- [AIM OF THE TASK]: An exact copy of the entries below is required, with all pictures removed.

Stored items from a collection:
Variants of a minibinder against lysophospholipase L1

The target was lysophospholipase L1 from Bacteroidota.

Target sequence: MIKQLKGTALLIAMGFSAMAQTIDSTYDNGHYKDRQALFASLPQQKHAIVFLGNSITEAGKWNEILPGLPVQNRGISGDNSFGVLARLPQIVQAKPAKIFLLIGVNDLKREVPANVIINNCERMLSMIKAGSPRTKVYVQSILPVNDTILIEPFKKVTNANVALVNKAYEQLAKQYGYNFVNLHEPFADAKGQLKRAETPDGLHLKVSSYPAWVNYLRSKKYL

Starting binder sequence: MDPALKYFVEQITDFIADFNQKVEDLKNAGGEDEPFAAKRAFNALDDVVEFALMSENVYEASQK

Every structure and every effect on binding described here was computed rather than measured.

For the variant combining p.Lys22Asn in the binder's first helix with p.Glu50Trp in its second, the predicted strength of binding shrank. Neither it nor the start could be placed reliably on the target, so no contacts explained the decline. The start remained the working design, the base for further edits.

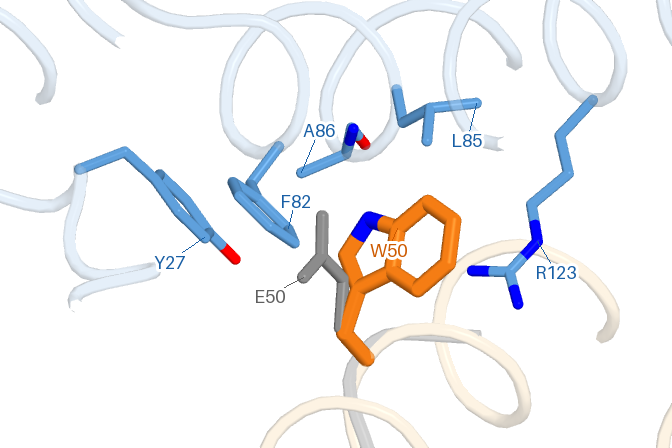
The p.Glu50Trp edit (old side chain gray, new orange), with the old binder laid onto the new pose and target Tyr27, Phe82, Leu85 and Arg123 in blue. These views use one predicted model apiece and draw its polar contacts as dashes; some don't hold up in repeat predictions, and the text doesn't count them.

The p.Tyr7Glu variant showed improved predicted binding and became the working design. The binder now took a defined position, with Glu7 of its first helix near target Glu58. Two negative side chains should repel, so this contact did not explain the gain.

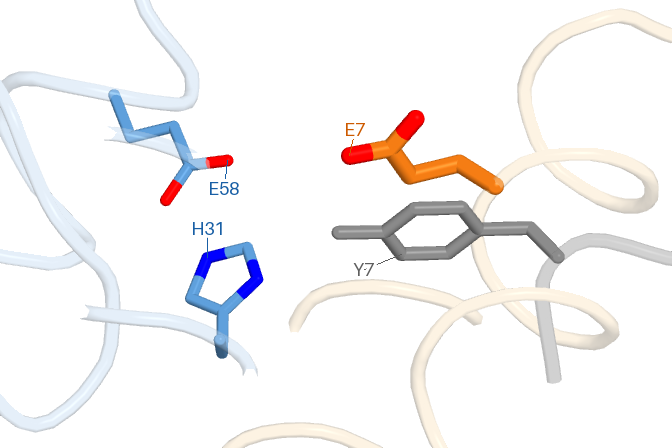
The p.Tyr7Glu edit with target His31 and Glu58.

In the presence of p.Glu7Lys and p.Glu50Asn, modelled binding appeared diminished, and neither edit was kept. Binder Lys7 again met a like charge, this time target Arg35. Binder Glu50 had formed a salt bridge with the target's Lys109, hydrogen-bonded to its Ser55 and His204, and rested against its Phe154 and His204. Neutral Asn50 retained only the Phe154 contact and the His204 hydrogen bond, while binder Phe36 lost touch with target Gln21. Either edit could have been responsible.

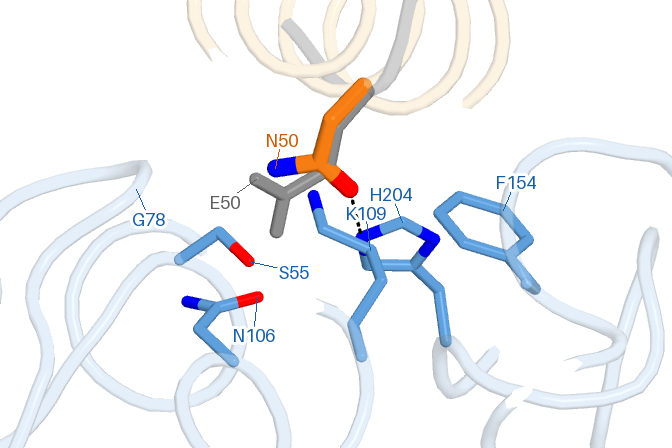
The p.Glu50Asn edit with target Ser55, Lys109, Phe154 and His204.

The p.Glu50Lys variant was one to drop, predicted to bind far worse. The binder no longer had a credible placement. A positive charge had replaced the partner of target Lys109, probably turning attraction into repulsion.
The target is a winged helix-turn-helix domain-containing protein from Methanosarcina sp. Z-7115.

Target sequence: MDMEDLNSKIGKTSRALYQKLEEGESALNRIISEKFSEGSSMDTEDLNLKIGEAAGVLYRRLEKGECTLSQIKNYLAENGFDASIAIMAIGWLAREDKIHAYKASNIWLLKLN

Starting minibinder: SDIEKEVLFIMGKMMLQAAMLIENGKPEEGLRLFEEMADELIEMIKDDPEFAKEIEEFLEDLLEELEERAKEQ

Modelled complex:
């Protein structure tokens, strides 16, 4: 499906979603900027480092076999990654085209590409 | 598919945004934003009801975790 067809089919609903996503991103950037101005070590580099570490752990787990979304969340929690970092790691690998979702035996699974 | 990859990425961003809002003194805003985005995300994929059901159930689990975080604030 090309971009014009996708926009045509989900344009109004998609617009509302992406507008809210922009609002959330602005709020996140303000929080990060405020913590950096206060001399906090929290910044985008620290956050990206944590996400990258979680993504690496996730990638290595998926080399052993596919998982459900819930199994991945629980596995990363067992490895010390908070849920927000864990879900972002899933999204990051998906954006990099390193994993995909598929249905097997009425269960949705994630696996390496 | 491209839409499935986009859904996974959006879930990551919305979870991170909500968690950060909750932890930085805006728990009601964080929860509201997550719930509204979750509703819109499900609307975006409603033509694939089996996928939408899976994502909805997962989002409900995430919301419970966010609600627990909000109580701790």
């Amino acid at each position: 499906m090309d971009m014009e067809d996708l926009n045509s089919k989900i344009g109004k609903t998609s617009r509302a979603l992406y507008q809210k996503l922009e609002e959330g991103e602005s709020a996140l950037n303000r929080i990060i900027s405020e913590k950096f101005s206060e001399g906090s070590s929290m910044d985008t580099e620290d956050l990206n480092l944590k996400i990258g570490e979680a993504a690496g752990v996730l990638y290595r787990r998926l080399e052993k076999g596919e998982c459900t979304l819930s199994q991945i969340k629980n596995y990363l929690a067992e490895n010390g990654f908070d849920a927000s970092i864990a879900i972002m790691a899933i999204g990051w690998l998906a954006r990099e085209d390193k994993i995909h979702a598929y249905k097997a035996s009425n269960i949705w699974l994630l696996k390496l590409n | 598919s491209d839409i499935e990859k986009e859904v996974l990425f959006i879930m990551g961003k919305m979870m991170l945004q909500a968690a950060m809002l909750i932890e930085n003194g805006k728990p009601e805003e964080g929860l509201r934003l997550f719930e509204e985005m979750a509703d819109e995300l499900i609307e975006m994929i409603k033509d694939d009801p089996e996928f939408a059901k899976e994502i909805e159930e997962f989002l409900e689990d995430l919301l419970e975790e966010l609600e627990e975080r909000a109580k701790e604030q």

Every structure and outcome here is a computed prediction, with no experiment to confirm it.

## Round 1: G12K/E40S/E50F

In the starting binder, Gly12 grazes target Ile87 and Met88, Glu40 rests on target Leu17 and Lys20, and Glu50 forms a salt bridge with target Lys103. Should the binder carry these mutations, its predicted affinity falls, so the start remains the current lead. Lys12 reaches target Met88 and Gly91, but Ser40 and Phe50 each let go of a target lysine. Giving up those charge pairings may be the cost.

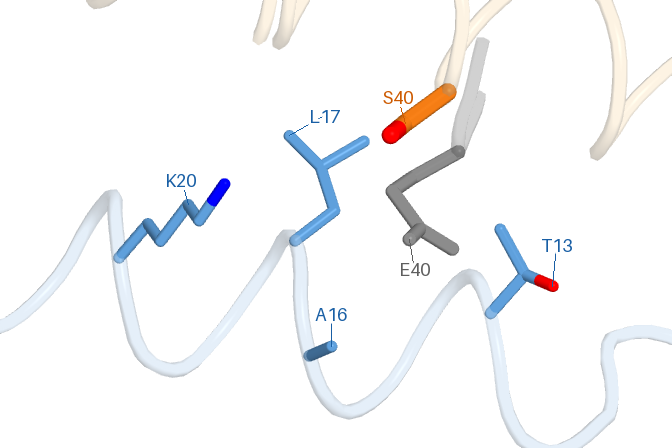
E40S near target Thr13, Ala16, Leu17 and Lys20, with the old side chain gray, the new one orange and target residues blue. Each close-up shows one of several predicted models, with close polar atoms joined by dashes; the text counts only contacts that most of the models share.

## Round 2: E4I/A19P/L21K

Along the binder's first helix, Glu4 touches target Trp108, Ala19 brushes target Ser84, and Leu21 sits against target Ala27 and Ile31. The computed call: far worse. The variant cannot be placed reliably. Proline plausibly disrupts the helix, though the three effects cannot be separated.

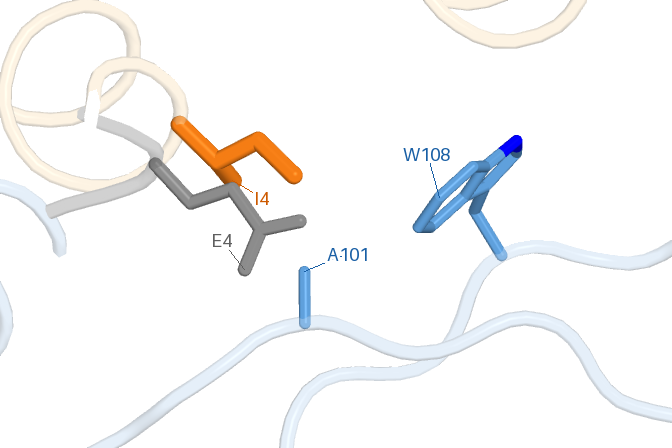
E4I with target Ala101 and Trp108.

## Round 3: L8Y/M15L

- [SOLUTION FOR THIS PROBLEM]:
Variants of a minibinder against lysophospholipase L1

The target was lysophospholipase L1 from Bacteroidota.

Target sequence: MIKQLKGTALLIAMGFSAMAQTIDSTYDNGHYKDRQALFASLPQQKHAIVFLGNSITEAGKWNEILPGLPVQNRGISGDNSFGVLARLPQIVQAKPAKIFLLIGVNDLKREVPANVIINNCERMLSMIKAGSPRTKVYVQSILPVNDTILIEPFKKVTNANVALVNKAYEQLAKQYGYNFVNLHEPFADAKGQLKRAETPDGLHLKVSSYPAWVNYLRSKKYL

Starting binder sequence: MDPALKYFVEQITDFIADFNQKVEDLKNAGGEDEPFAAKRAFNALDDVVEFALMSENVYEASQK

Every structure and every effect on binding described here was computed rather than measured.

For the variant combining p.Lys22Asn in the binder's first helix with p.Glu50Trp in its second, the predicted strength of binding shrank. Neither it nor the start could be placed reliably on the target, so no contacts explained the decline. The start remained the working design, the base for further edits.

The p.Glu50Trp edit (old side chain gray, new orange), with the old binder laid onto the new pose and target Tyr27, Phe82, Leu85 and Arg123 in blue. These views use one predicted model apiece and draw its polar contacts as dashes; some don't hold up in repeat predictions, and the text doesn't count them.

The p.Tyr7Glu variant showed improved predicted binding and became the working design. The binder now took a defined position, with Glu7 of its first helix near target Glu58. Two negative side chains should repel, so this contact did not explain the gain.

The p.Tyr7Glu edit with target His31 and Glu58.

In the presence of p.Glu7Lys and p.Glu50Asn, modelled binding appeared diminished, and neither edit was kept. Binder Lys7 again met a like charge, this time target Arg35. Binder Glu50 had formed a salt bridge with the target's Lys109, hydrogen-bonded to its Ser55 and His204, and rested against its Phe154 and His204. Neutral Asn50 retained only the Phe154 contact and the His204 hydrogen bond, while binder Phe36 lost touch with target Gln21. Either edit could have been responsible.

The p.Glu50Asn edit with target Ser55, Lys109, Phe154 and His204.

The p.Glu50Lys variant was one to drop, predicted to bind far worse. The binder no longer had a credible placement. A positive charge had replaced the partner of target Lys109, probably turning attraction into repulsion.
The target is a winged helix-turn-helix domain-containing protein from Methanosarcina sp. Z-7115.

Target sequence: MDMEDLNSKIGKTSRALYQKLEEGESALNRIISEKFSEGSSMDTEDLNLKIGEAAGVLYRRLEKGECTLSQIKNYLAENGFDASIAIMAIGWLAREDKIHAYKASNIWLLKLN

Starting minibinder: SDIEKEVLFIMGKMMLQAAMLIENGKPEEGLRLFEEMADELIEMIKDDPEFAKEIEEFLEDLLEELEERAKEQ

Modelled complex:
């Protein structure tokens, strides 16, 4: 499906979603900027480092076999990654085209590409 | 598919945004934003009801975790 067809089919609903996503991103950037101005070590580099570490752990787990979304969340929690970092790691690998979702035996699974 | 990859990425961003809002003194805003985005995300994929059901159930689990975080604030 090309971009014009996708926009045509989900344009109004998609617009509302992406507008809210922009609002959330602005709020996140303000929080990060405020913590950096206060001399906090929290910044985008620290956050990206944590996400990258979680993504690496996730990638290595998926080399052993596919998982459900819930199994991945629980596995990363067992490895010390908070849920927000864990879900972002899933999204990051998906954006990099390193994993995909598929249905097997009425269960949705994630696996390496 | 491209839409499935986009859904996974959006879930990551919305979870991170909500968690950060909750932890930085805006728990009601964080929860509201997550719930509204979750509703819109499900609307975006409603033509694939089996996928939408899976994502909805997962989002409900995430919301419970966010609600627990909000109580701790």
């Amino acid at each position: 499906m090309d971009m014009e067809d996708l926009n045509s089919k989900i344009g109004k609903t998609s617009r509302a979603l992406y507008q809210k996503l922009e609002e959330g991103e602005s709020a996140l950037n303000r929080i990060i900027s405020e913590k950096f101005s206060e001399g906090s070590s929290m910044d985008t580099e620290d956050l990206n480092l944590k996400i990258g570490e979680a993504a690496g752990v996730l990638y290595r787990r998926l080399e052993k076999g596919e998982c459900t979304l819930s199994q991945i969340k629980n596995y990363l929690a067992e490895n010390g990654f908070d849920a927000s970092i864990a879900i972002m790691a899933i999204g990051w690998l998906a954006r990099e085209d390193k994993i995909h979702a598929y249905k097997a035996s009425n269960i949705w699974l994630l696996k390496l590409n | 598919s491209d839409i499935e990859k986009e859904v996974l990425f959006i879930m990551g961003k919305m979870m991170l945004q909500a968690a950060m809002l909750i932890e930085n003194g805006k728990p009601e805003e964080g929860l509201r934003l997550f719930e509204e985005m979750a509703d819109e995300l499900i609307e975006m994929i409603k033509d694939d009801p089996e996928f939408a059901k899976e994502i909805e159930e997962f989002l409900e689990d995430l919301l419970e975790e966010l609600e627990e975080r909000a109580k701790e604030q």

Every structure and outcome here is a computed prediction, with no experiment to confirm it.

## Round 1: G12K/E40S/E50F

In the starting binder, Gly12 grazes target Ile87 and Met88, Glu40 rests on target Leu17 and Lys20, and Glu50 forms a salt bridge with target Lys103. Should the binder carry these mutations, its predicted affinity falls, so the start remains the current lead. Lys12 reaches target Met88 and Gly91, but Ser40 and Phe50 each let go of a target lysine. Giving up those charge pairings may be the cost.

E40S near target Thr13, Ala16, Leu17 and Lys20, with the old side chain gray, the new one orange and target residues blue. Each close-up shows one of several predicted models, with close polar atoms joined by dashes; the text counts only contacts that most of the models share.

## Round 2: E4I/A19P/L21K

Along the binder's first helix, Glu4 touches target Trp108, Ala19 brushes target Ser84, and Leu21 sits against target Ala27 and Ile31. The computed call: far worse. The variant cannot be placed reliably. Proline plausibly disrupts the helix, though the three effects cannot be separated.

E4I with target Ala101 and Trp108.

## Round 3: L8Y/M15L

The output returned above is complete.